The teachers at the high school make $70,000-$78,000, as compared to a median income in the town of $22,000. This exemplifies a nationwide trend in which public sector workers make far more than their private-sector counterparts (with better benefits).
The school superintendent has responded to the union’s stubbornness by firing every teacher and administrator at the school.

Let’s agree on a few things first. The 50% failure rate is certainly abysmal, but considering the poverty in the town, perhaps not completely related to academics. That kind of poverty creates pressure on employment-age teens to find work, although in this economy, the work would be hard to find. There may also be families escaping from the area to find work elsewhere; that may or may not have an impact on graduation rates. As for the salaries of the teachers, one has to view that in terms of competitive labor, as getting good teachers will necessarily cost more than getting cheap teachers, and probably would have an impact on those graduation rates, with all other things being equal.
However, it’s hard not to draw the conclusion that the teachers and administration at this school are a big part of the problem. Asking teachers making three times the average of the town’s median income to contribute an extra 25 minutes a day to rescue students in obvious failure does not seem like an outrageous request. The two-week summer training period may have infringed on their vacation plans, but their school faced an existential crisis, and their students were being doomed to a lifetime of competitive handicaps. One may have thought that teachers and administrators would have a sense of mission, rather than a sense of entitlement, especially considering the failure to which they had all contributed at least in part.
This is a good argument for getting unions out of the public-employee business altogether. Not only does the marriage of unions and the public sector create too much of an impulse to expand bureaucracies, it twists the priorities away from public service and towards entitlement thinking.

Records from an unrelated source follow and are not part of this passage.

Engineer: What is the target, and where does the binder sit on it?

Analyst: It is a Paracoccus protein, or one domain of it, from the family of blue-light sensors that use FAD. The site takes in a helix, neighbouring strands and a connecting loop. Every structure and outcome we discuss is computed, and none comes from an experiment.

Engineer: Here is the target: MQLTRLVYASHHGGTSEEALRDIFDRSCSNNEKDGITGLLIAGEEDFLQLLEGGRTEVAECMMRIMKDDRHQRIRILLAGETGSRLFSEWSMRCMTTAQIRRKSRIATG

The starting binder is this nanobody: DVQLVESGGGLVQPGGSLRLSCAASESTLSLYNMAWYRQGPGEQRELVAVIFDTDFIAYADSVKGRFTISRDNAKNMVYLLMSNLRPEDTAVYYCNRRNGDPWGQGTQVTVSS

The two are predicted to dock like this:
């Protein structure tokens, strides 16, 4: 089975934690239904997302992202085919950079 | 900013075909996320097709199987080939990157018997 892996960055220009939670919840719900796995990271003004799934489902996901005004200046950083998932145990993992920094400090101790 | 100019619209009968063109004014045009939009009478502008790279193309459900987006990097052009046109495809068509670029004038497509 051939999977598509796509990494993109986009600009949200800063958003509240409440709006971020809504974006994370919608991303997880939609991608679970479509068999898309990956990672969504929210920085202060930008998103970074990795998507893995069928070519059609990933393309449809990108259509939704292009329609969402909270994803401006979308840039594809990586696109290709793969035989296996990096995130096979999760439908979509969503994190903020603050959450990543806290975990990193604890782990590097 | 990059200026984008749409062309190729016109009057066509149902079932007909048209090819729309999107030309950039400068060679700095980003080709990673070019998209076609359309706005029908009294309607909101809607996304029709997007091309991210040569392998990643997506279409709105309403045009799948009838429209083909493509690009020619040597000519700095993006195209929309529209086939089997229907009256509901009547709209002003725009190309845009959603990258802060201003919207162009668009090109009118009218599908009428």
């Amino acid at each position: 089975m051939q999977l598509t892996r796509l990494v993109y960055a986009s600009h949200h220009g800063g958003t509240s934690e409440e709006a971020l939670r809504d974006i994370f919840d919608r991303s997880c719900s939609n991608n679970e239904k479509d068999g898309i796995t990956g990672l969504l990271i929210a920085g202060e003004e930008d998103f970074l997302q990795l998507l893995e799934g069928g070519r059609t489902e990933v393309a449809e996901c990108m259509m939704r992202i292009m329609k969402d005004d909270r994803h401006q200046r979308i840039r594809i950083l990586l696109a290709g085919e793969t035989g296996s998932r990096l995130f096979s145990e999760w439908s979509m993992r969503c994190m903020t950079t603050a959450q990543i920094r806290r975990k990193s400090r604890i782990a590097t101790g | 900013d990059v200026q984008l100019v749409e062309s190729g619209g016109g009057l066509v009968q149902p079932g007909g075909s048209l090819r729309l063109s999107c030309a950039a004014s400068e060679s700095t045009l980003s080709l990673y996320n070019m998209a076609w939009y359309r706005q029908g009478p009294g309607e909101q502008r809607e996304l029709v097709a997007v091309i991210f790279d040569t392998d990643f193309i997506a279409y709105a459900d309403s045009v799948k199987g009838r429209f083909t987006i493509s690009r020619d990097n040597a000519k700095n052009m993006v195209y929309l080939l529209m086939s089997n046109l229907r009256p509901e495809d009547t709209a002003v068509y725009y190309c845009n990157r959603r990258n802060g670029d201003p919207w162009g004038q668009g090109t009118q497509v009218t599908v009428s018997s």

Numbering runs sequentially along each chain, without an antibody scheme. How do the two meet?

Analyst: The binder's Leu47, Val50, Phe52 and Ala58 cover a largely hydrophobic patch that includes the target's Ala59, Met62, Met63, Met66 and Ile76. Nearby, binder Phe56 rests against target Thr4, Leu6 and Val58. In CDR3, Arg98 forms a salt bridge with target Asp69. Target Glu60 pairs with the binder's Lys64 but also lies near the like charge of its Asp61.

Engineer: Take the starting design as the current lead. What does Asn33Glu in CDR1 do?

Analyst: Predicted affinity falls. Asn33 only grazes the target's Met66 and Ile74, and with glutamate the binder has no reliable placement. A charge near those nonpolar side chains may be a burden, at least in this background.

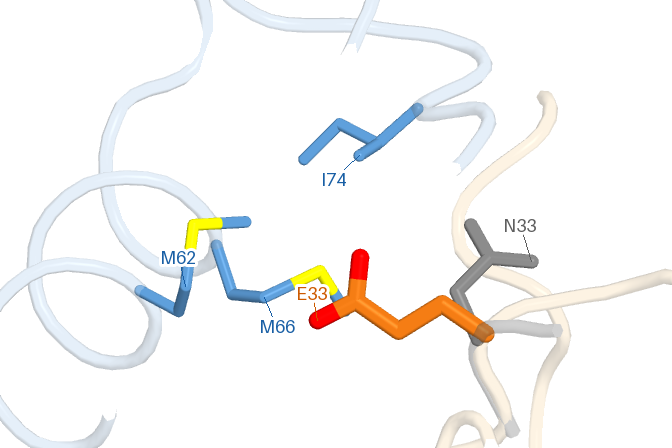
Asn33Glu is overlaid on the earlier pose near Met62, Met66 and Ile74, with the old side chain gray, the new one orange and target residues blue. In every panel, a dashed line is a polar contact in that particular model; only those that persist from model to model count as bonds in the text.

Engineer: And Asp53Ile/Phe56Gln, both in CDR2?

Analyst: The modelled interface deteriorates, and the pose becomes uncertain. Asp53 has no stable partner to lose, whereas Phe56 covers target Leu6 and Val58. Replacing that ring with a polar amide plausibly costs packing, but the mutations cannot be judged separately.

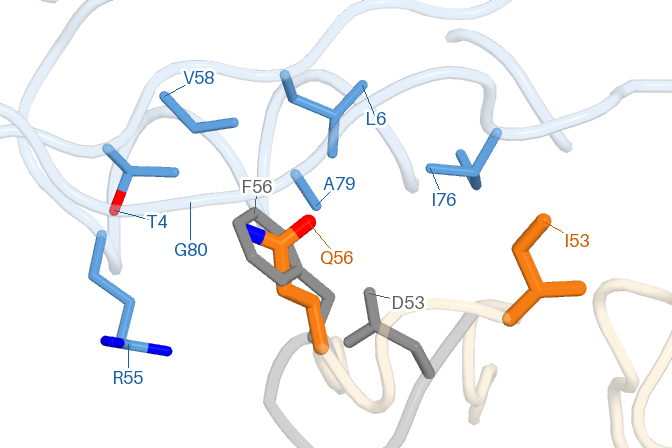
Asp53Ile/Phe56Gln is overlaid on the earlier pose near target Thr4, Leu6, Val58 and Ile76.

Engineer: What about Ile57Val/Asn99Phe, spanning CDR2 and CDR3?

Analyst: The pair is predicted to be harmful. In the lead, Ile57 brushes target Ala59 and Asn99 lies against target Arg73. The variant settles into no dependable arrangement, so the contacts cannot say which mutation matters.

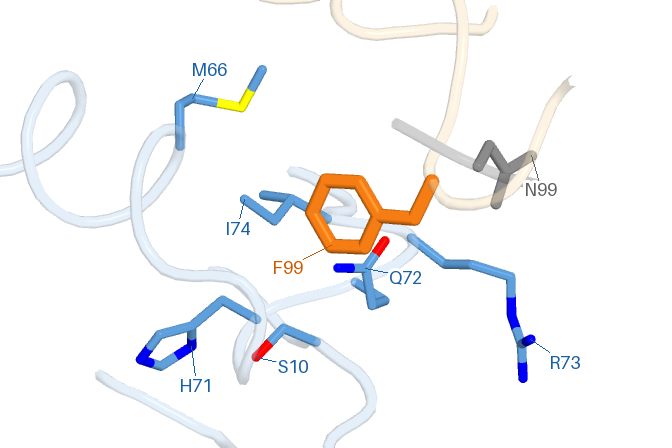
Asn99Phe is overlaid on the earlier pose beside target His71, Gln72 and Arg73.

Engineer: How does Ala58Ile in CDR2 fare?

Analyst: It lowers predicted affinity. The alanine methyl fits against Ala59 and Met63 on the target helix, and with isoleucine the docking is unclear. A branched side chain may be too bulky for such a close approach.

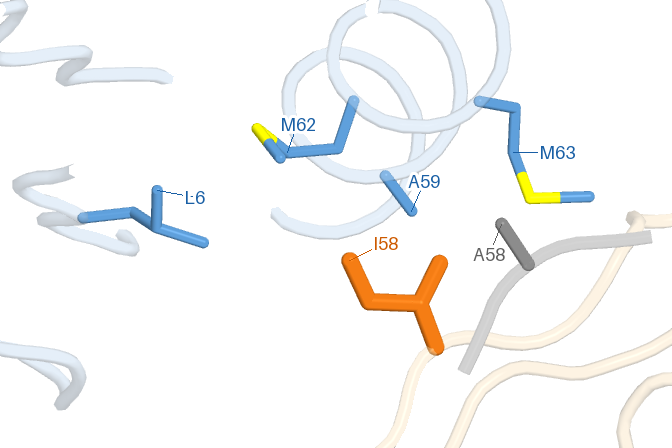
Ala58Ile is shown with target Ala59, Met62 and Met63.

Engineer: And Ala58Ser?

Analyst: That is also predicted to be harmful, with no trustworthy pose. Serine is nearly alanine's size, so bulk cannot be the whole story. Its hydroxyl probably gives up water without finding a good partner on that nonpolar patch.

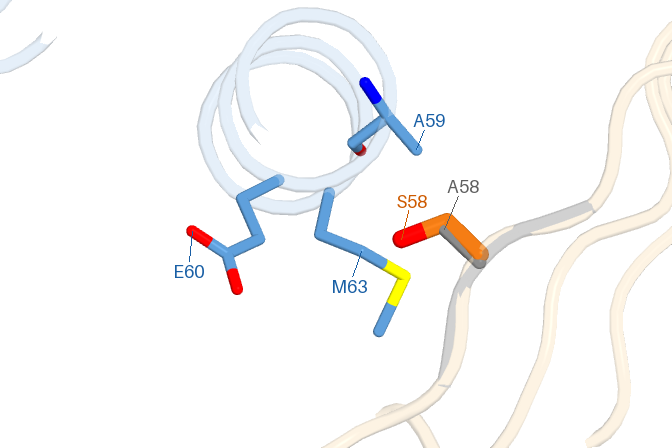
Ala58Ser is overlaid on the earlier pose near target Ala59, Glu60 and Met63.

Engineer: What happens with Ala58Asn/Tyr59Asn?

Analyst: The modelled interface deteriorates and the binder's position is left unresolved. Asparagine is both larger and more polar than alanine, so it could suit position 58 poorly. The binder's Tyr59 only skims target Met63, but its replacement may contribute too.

To their credit, most educators, law enforcement, and emergency response personnel successfully resist that impulse, but this jaw-dropping standoff in Rhode Island shows that it does exist.

2 comments:

Anonymous said...

I would rather give Uncle Slymie a colonoscopy with my tongue than read any more of this reactionary, rabid right wing rubbish.

Just your under average blogger said...

Well then I suggest you close your eyes and stick out your tongue, or, find another blog to read.